RECORDS TO USE below:
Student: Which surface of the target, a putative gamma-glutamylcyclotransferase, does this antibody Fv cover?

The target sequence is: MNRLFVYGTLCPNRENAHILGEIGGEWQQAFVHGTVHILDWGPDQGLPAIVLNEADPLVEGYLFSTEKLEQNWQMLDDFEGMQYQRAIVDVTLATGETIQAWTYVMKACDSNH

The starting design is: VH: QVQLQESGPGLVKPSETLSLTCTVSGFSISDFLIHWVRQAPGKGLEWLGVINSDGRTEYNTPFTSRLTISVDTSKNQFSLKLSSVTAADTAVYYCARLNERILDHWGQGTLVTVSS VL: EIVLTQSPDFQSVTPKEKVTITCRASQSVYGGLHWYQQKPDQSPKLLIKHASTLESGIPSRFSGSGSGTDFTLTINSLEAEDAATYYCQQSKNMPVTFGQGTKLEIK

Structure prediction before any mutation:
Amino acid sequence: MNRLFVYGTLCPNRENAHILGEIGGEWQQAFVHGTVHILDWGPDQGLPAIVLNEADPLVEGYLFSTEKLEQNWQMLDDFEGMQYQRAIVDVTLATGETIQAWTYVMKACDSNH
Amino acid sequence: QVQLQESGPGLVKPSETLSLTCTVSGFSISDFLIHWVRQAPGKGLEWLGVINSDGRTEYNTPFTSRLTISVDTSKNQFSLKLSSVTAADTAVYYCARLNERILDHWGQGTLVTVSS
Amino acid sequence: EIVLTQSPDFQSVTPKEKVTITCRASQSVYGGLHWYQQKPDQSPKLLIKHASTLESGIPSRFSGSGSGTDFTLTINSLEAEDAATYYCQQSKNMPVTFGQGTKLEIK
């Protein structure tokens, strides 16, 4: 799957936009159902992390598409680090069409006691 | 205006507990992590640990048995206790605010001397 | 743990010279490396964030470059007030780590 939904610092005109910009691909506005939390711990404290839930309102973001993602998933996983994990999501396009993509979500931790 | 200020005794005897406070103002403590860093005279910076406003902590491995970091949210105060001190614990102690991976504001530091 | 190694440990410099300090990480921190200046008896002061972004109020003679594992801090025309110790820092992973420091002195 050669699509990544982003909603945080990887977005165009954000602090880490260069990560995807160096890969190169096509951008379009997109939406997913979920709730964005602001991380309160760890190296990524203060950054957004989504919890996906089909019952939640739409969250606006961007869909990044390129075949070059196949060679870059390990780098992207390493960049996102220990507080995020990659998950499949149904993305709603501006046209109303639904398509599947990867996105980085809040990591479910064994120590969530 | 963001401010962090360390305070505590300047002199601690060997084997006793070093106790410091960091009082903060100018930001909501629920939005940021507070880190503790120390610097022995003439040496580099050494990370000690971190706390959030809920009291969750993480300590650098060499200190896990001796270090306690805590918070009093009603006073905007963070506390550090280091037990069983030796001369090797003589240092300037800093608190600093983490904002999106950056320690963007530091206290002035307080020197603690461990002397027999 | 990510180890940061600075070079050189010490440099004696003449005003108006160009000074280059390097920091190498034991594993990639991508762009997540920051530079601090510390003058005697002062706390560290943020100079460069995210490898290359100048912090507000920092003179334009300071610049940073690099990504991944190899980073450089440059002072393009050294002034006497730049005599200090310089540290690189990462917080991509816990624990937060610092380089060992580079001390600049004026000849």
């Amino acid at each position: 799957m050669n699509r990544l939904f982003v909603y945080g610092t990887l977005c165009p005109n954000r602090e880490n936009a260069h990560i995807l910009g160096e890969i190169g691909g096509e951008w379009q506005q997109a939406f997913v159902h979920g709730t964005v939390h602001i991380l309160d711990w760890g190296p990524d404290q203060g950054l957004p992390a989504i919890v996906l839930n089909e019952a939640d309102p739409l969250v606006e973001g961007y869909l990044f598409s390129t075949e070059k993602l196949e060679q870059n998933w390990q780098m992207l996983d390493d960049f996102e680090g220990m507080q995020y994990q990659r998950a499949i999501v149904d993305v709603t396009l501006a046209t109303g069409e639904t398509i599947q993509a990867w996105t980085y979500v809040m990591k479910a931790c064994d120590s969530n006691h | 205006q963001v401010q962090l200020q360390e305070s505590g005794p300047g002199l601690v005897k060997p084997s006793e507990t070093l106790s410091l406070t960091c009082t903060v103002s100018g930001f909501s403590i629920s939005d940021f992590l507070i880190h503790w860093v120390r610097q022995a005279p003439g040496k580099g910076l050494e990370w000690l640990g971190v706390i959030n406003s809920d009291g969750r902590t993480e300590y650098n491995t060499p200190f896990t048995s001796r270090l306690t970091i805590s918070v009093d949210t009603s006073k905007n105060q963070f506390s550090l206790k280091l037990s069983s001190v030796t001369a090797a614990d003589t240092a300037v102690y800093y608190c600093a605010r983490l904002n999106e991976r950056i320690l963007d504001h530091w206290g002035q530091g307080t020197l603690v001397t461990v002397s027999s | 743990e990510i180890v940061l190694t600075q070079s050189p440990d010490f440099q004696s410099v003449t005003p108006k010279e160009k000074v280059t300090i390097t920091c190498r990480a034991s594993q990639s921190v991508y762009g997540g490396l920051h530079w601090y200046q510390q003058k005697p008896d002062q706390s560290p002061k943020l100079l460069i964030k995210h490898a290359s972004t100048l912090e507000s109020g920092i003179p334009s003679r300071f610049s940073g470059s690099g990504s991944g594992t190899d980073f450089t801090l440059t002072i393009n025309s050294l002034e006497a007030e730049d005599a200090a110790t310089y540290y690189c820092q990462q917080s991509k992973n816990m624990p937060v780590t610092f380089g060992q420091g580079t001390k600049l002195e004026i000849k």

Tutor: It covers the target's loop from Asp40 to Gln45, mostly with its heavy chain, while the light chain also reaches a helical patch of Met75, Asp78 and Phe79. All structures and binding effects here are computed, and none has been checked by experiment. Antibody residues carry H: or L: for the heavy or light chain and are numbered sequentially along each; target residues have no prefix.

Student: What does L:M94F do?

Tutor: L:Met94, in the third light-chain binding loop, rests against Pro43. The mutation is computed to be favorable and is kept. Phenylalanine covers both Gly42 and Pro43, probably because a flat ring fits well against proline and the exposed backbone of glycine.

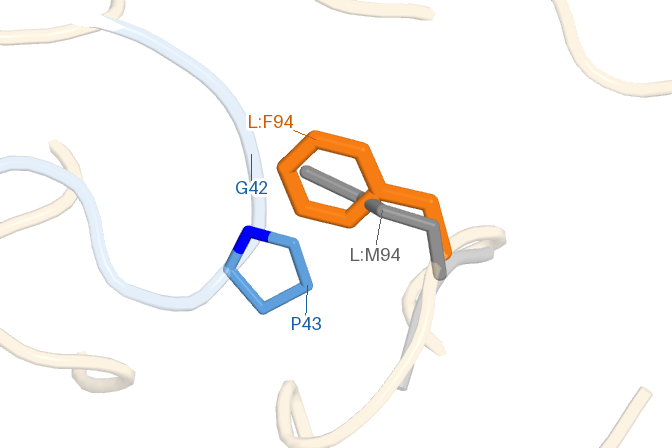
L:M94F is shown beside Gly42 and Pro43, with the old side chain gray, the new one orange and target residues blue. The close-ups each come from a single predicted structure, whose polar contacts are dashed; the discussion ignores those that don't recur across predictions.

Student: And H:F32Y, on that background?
End of RECORDS TO USE.
ASSIGNED TASK ▸
The answer should be one number: how many lines in the data contain the word "that".

YOUR SOLUTION ▸
2